Older readers will remember the Panini football stickers that school kids would collect every World Cup, with some children making a serious profit if they lucked out and found a “rare” player in their new sticker pack, which also contained a “mystery” mix of players. Indeed, FUT has a lot in common with Panini stickers, but with the added gamification pressures and ease of purchase that comes with modern internet-enabled apps and games. The FUT packs are also significantly more expensive than their physical sticker counterparts, with a “rare gold” pack of 12 mystery players setting you back £10 (or 2,000 Fifa points).
Acting for the 32-year-old complainant, who says he has spent over £500 on the packs over the last six months, lawyers Karim Morand-Lahouazi and Victor Zagury explained to L’Équipe: “The developers of this game mode have created an illusory and particularly addictive system.
“We believe that a gambling game has been integrated into this video game because buying packs is nothing more than a bet. It is the logic of a casino that has entered their homes.”
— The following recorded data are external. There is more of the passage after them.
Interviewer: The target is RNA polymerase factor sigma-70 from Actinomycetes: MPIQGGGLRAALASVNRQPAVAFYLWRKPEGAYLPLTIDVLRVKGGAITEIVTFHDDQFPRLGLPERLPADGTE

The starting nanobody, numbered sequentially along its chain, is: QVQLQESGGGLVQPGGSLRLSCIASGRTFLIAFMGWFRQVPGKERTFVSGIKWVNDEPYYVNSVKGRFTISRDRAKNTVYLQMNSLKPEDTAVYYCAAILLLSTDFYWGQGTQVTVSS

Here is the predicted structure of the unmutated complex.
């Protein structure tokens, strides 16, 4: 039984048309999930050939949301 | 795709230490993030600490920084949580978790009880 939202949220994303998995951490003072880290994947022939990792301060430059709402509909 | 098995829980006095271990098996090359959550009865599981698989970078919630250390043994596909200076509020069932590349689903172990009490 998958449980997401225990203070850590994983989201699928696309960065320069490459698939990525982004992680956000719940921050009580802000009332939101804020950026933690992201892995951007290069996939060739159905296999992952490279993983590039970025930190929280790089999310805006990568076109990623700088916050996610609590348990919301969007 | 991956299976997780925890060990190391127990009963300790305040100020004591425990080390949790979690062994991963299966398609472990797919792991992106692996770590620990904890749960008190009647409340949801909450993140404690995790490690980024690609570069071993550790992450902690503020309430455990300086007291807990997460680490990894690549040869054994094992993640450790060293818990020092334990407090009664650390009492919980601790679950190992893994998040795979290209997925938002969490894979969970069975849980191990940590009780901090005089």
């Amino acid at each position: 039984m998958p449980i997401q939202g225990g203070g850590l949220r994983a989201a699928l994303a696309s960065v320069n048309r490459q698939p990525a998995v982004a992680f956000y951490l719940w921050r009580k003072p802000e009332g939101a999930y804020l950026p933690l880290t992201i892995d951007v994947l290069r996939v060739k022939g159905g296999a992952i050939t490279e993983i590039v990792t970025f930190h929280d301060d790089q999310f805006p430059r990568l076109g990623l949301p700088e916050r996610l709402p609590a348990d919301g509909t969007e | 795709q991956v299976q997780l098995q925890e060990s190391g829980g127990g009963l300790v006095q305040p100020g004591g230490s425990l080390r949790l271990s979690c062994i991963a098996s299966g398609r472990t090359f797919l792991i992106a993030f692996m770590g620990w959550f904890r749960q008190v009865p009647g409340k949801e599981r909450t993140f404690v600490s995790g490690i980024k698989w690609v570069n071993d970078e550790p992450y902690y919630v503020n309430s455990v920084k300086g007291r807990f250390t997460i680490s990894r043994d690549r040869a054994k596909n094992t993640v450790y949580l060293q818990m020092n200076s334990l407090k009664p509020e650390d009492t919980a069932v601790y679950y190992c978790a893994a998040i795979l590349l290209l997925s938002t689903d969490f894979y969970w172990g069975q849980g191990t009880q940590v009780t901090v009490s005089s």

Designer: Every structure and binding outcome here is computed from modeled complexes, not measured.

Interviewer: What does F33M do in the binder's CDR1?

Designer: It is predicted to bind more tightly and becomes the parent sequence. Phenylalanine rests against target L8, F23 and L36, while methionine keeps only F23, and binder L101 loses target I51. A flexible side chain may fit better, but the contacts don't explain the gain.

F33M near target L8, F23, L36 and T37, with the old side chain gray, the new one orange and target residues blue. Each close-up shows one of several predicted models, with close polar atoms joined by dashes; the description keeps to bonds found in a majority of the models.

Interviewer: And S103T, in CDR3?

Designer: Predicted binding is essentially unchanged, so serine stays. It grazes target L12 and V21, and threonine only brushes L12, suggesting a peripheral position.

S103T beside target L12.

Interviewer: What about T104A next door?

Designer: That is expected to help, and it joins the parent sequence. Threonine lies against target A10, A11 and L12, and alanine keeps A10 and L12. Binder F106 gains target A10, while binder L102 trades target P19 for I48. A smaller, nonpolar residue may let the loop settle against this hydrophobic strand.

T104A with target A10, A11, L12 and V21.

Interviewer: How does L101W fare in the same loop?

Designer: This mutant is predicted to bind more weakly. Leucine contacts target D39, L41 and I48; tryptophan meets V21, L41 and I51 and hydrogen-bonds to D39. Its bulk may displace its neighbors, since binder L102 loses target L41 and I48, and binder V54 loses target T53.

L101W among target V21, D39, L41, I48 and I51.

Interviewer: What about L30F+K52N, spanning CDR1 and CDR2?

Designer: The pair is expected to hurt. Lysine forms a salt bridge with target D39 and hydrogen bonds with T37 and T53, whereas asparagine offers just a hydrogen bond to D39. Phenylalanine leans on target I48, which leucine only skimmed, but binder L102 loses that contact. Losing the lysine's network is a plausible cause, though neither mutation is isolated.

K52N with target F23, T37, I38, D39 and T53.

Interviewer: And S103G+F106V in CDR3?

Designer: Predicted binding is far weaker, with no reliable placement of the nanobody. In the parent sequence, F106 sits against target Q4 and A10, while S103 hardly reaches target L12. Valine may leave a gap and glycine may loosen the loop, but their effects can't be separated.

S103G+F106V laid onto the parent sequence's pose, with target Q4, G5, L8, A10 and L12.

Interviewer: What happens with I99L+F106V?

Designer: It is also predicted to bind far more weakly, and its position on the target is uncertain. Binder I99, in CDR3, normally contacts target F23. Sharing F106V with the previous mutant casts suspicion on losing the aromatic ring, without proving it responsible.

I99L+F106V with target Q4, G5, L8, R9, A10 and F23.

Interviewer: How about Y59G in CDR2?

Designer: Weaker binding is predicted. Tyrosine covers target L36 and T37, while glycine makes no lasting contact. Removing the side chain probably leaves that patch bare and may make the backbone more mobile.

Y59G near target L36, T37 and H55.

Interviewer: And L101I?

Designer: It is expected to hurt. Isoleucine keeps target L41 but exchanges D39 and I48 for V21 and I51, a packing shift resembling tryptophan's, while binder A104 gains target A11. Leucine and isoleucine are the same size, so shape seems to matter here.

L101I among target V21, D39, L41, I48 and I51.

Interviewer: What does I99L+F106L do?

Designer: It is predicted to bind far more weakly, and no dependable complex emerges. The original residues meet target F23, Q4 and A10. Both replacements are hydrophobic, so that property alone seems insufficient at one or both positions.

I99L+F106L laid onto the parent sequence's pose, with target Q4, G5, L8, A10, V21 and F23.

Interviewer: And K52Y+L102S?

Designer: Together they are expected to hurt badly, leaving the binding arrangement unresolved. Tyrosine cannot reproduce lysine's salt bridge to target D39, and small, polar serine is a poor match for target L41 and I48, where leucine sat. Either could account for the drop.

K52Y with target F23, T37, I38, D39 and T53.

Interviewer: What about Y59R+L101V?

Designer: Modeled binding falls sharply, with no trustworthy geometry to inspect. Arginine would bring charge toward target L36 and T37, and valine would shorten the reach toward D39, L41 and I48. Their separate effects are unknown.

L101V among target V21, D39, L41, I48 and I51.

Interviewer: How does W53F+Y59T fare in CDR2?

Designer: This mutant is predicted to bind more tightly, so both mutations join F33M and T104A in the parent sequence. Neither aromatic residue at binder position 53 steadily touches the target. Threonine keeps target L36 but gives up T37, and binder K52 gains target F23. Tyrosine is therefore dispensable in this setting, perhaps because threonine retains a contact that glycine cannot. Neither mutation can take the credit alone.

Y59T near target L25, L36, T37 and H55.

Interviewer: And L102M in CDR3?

As the sale of these packs are a hidden “feature” of the Fifa video game, players may be unaware that they have started to lose money gambling. At least when you lose money at French casinos online you know what you are doing and it is pretty clear that you have real money on the line. With in-app purchases, the seamless transition between game-play and real-money gambling could be confusing to many.
These “loot boxes” are already banned in the Netherland and Belgium, and if EA loses this lawsuit they could become banned across the EU. However, instead of banning them, maybe it would be better to reclassify the games as gambling and only offer them via official apps from the best online casino operators, so that everyone who plays them knows exactly what they are doing.